- **TASK GOAL**: Would it be possible to write out each entry below exactly, without the pictures?

====================

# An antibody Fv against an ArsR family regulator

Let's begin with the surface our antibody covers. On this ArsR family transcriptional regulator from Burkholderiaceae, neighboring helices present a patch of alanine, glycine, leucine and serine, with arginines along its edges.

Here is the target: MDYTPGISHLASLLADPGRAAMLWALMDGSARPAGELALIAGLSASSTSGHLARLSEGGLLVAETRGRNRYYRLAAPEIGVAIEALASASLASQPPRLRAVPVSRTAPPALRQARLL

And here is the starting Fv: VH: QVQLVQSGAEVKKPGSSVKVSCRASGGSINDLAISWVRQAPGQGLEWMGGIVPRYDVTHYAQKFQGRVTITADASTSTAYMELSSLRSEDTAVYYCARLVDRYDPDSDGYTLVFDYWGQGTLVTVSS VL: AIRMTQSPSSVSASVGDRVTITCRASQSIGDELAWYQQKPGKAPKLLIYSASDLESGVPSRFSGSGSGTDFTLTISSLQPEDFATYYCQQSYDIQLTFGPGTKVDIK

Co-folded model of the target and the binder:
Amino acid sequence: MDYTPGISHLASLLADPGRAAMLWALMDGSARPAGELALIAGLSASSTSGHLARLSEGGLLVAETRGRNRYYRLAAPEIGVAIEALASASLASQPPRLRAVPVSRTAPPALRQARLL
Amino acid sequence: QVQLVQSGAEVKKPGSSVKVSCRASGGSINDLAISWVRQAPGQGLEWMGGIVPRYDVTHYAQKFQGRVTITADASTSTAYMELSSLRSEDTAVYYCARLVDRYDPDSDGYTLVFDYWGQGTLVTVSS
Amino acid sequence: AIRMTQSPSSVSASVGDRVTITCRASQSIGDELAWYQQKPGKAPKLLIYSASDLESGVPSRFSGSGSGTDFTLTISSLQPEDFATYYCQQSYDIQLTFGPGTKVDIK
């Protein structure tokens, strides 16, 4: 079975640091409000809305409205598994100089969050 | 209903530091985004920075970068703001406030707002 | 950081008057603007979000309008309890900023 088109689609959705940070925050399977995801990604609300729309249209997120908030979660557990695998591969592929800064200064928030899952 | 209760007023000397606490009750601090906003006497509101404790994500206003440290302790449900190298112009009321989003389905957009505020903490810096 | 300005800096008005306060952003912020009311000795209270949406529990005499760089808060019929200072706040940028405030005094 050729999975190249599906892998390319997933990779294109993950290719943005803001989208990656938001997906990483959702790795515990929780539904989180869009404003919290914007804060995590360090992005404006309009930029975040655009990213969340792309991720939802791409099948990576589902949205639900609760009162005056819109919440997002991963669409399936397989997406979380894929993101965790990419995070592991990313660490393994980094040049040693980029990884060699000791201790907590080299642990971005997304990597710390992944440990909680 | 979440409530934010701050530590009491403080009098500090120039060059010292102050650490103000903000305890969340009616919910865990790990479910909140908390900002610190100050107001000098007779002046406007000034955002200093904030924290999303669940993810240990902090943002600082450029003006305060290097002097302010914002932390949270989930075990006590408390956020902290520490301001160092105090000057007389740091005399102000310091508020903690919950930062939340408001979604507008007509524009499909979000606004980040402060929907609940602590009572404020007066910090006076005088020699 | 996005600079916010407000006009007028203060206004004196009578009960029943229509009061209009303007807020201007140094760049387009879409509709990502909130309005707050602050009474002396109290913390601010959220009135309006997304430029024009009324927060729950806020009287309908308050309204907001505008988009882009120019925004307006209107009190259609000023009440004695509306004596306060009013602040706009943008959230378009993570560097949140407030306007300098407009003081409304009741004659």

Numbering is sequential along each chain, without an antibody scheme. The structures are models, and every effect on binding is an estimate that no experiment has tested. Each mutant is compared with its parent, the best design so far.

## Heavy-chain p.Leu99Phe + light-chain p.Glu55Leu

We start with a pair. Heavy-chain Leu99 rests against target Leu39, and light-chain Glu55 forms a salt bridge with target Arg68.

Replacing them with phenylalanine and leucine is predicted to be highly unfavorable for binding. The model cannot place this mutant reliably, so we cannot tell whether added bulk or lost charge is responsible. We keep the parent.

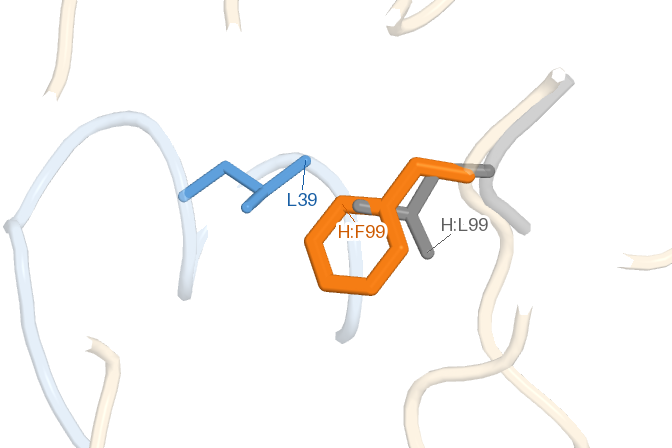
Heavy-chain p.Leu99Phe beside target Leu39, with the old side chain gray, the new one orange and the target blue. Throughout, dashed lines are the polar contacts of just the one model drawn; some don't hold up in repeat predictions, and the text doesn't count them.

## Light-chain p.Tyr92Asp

====================

- **EXERCISE OUTPUT**:
# An antibody Fv against an ArsR family regulator

Let's begin with the surface our antibody covers. On this ArsR family transcriptional regulator from Burkholderiaceae, neighboring helices present a patch of alanine, glycine, leucine and serine, with arginines along its edges.

Here is the target: MDYTPGISHLASLLADPGRAAMLWALMDGSARPAGELALIAGLSASSTSGHLARLSEGGLLVAETRGRNRYYRLAAPEIGVAIEALASASLASQPPRLRAVPVSRTAPPALRQARLL

And here is the starting Fv: VH: QVQLVQSGAEVKKPGSSVKVSCRASGGSINDLAISWVRQAPGQGLEWMGGIVPRYDVTHYAQKFQGRVTITADASTSTAYMELSSLRSEDTAVYYCARLVDRYDPDSDGYTLVFDYWGQGTLVTVSS VL: AIRMTQSPSSVSASVGDRVTITCRASQSIGDELAWYQQKPGKAPKLLIYSASDLESGVPSRFSGSGSGTDFTLTISSLQPEDFATYYCQQSYDIQLTFGPGTKVDIK

Co-folded model of the target and the binder:
Amino acid sequence: MDYTPGISHLASLLADPGRAAMLWALMDGSARPAGELALIAGLSASSTSGHLARLSEGGLLVAETRGRNRYYRLAAPEIGVAIEALASASLASQPPRLRAVPVSRTAPPALRQARLL
Amino acid sequence: QVQLVQSGAEVKKPGSSVKVSCRASGGSINDLAISWVRQAPGQGLEWMGGIVPRYDVTHYAQKFQGRVTITADASTSTAYMELSSLRSEDTAVYYCARLVDRYDPDSDGYTLVFDYWGQGTLVTVSS
Amino acid sequence: AIRMTQSPSSVSASVGDRVTITCRASQSIGDELAWYQQKPGKAPKLLIYSASDLESGVPSRFSGSGSGTDFTLTISSLQPEDFATYYCQQSYDIQLTFGPGTKVDIK
């Protein structure tokens, strides 16, 4: 079975640091409000809305409205598994100089969050 | 209903530091985004920075970068703001406030707002 | 950081008057603007979000309008309890900023 088109689609959705940070925050399977995801990604609300729309249209997120908030979660557990695998591969592929800064200064928030899952 | 209760007023000397606490009750601090906003006497509101404790994500206003440290302790449900190298112009009321989003389905957009505020903490810096 | 300005800096008005306060952003912020009311000795209270949406529990005499760089808060019929200072706040940028405030005094 050729999975190249599906892998390319997933990779294109993950290719943005803001989208990656938001997906990483959702790795515990929780539904989180869009404003919290914007804060995590360090992005404006309009930029975040655009990213969340792309991720939802791409099948990576589902949205639900609760009162005056819109919440997002991963669409399936397989997406979380894929993101965790990419995070592991990313660490393994980094040049040693980029990884060699000791201790907590080299642990971005997304990597710390992944440990909680 | 979440409530934010701050530590009491403080009098500090120039060059010292102050650490103000903000305890969340009616919910865990790990479910909140908390900002610190100050107001000098007779002046406007000034955002200093904030924290999303669940993810240990902090943002600082450029003006305060290097002097302010914002932390949270989930075990006590408390956020902290520490301001160092105090000057007389740091005399102000310091508020903690919950930062939340408001979604507008007509524009499909979000606004980040402060929907609940602590009572404020007066910090006076005088020699 | 996005600079916010407000006009007028203060206004004196009578009960029943229509009061209009303007807020201007140094760049387009879409509709990502909130309005707050602050009474002396109290913390601010959220009135309006997304430029024009009324927060729950806020009287309908308050309204907001505008988009882009120019925004307006209107009190259609000023009440004695509306004596306060009013602040706009943008959230378009993570560097949140407030306007300098407009003081409304009741004659």

Numbering is sequential along each chain, without an antibody scheme. The structures are models, and every effect on binding is an estimate that no experiment has tested. Each mutant is compared with its parent, the best design so far.

## Heavy-chain p.Leu99Phe + light-chain p.Glu55Leu

We start with a pair. Heavy-chain Leu99 rests against target Leu39, and light-chain Glu55 forms a salt bridge with target Arg68.

Replacing them with phenylalanine and leucine is predicted to be highly unfavorable for binding. The model cannot place this mutant reliably, so we cannot tell whether added bulk or lost charge is responsible. We keep the parent.

Heavy-chain p.Leu99Phe beside target Leu39, with the old side chain gray, the new one orange and the target blue. Throughout, dashed lines are the polar contacts of just the one model drawn; some don't hold up in repeat predictions, and the text doesn't count them.

## Light-chain p.Tyr92Asp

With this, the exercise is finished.